Strategy, 101.

Somewhere out there, early on a January morning, a seller has already been awake for hours. He's staring at a number - his sales goal for the next several months. His company has a solid product, not a dominant one.

His managers try to motivate and support, but only being a year or two in management themselves they can tell him to 'be more strategic' but can't really tell him how. Here's how.

Triage. What are the factors that make one prospect more likely than another to become a customer? Are they cranking up spending this quarter? Do you have even one 'truth teller' at the agency or client who could give you the straight story? Do their preferred metrics and buying style align at all with your offerings? Have they been a customer before? If you answer yes to all or most of these questions, these are your focus accounts - your A's. All no's? It's a C; drop it. Mixed results? It's a B, so set it aside for work later.

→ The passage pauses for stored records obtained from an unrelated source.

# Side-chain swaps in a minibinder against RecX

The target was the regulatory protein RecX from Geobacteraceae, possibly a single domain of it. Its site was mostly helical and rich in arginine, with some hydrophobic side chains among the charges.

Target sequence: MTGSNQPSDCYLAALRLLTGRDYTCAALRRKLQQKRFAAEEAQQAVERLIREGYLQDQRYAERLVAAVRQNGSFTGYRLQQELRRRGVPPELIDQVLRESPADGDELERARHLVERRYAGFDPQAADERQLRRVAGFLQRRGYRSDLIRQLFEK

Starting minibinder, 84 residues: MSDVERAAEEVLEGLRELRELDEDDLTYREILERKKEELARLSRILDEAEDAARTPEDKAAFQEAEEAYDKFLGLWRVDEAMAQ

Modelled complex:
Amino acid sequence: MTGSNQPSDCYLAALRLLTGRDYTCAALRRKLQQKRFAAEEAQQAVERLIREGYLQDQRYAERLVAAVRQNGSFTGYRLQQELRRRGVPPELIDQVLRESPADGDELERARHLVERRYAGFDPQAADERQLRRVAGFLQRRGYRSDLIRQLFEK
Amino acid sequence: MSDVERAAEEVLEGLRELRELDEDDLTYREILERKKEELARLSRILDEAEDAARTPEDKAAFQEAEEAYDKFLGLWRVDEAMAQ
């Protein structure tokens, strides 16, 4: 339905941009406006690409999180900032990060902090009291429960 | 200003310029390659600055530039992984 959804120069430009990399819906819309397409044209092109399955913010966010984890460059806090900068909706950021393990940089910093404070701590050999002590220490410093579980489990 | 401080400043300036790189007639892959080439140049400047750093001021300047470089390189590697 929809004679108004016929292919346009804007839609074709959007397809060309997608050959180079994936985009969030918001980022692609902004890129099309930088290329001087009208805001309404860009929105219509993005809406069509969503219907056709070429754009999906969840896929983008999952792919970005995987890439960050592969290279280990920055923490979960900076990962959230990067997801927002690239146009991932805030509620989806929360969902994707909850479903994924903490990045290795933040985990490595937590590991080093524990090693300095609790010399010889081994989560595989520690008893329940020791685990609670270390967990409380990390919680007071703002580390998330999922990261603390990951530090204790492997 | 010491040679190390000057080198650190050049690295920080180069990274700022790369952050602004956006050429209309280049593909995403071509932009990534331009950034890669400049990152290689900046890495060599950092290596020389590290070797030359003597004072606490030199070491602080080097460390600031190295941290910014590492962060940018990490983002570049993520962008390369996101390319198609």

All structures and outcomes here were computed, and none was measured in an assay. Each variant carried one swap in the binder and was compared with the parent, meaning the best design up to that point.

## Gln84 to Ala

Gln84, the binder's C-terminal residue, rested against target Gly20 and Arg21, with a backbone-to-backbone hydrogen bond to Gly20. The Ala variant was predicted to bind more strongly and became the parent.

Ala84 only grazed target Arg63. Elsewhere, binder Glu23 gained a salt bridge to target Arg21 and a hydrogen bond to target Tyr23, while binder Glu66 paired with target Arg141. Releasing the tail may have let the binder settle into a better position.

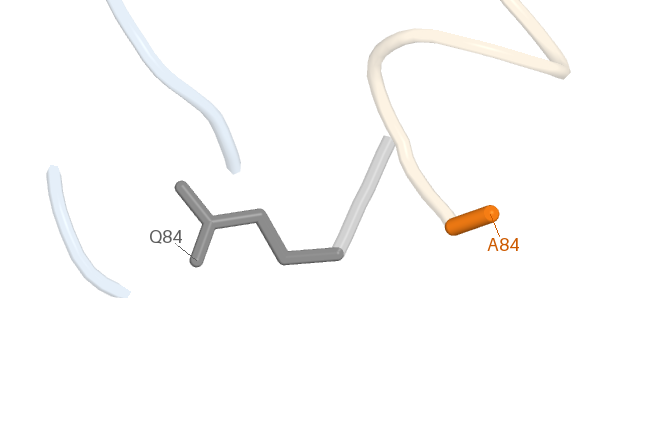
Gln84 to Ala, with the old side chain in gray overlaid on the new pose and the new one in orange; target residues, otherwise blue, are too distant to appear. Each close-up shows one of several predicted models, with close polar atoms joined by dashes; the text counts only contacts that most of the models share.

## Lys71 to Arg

Decide What You Control. It's easy to waste time lamenting what you don't have, what a competitor might be doing, or how bad the decision making is at the agency. Instead, inventory those things you can control. They are: (1) your intent - are you really out to do a great job for the customer? (2) your POV on the customer's business situation - not just what you know but what you think is important; (3) the agenda for your meetings - a good answer for "why are we here today?" (Hint: if it's about 'updating' the customer, 'introducing them' to your product or 'learning more' about their challenges, you will lose); (4) the quality of your recommendation; stop with the big capabilities deck; nobody cares. Decide what combination of products and services will help this client at this moment in time. If you tell 'em everything, you're telling 'em nothing.

Start in the Middle. In between the CMO and the media planning team, there are a lot of people who can help you: account owners at the agency... strategic planning... group VPs... functional specialists at the client. Put away your pitch for a while and start teeing up honest conversations and email exchanges with these people.

Ask Better Questions. Ask questions customers can say "no" to. Will you buy from me? Do we have your commitment? Do we really have a chance here? Hope is too often the opposite of clarity. What you want to constantly be asking is Where do we really stand? and What can we do to keep moving forward?

Stop Waiting. If things are not closing because you're constantly waiting on something - a product feature, a call back, a change in the budgeting process - then you're not making a difference. You can wait till things calm down, till you get through your inbox, till the weather changes. Or you can simply act. Take chances, try one new thing each day. Ask forgiveness, not permission.

It may turn out that the one you've been waiting for is you.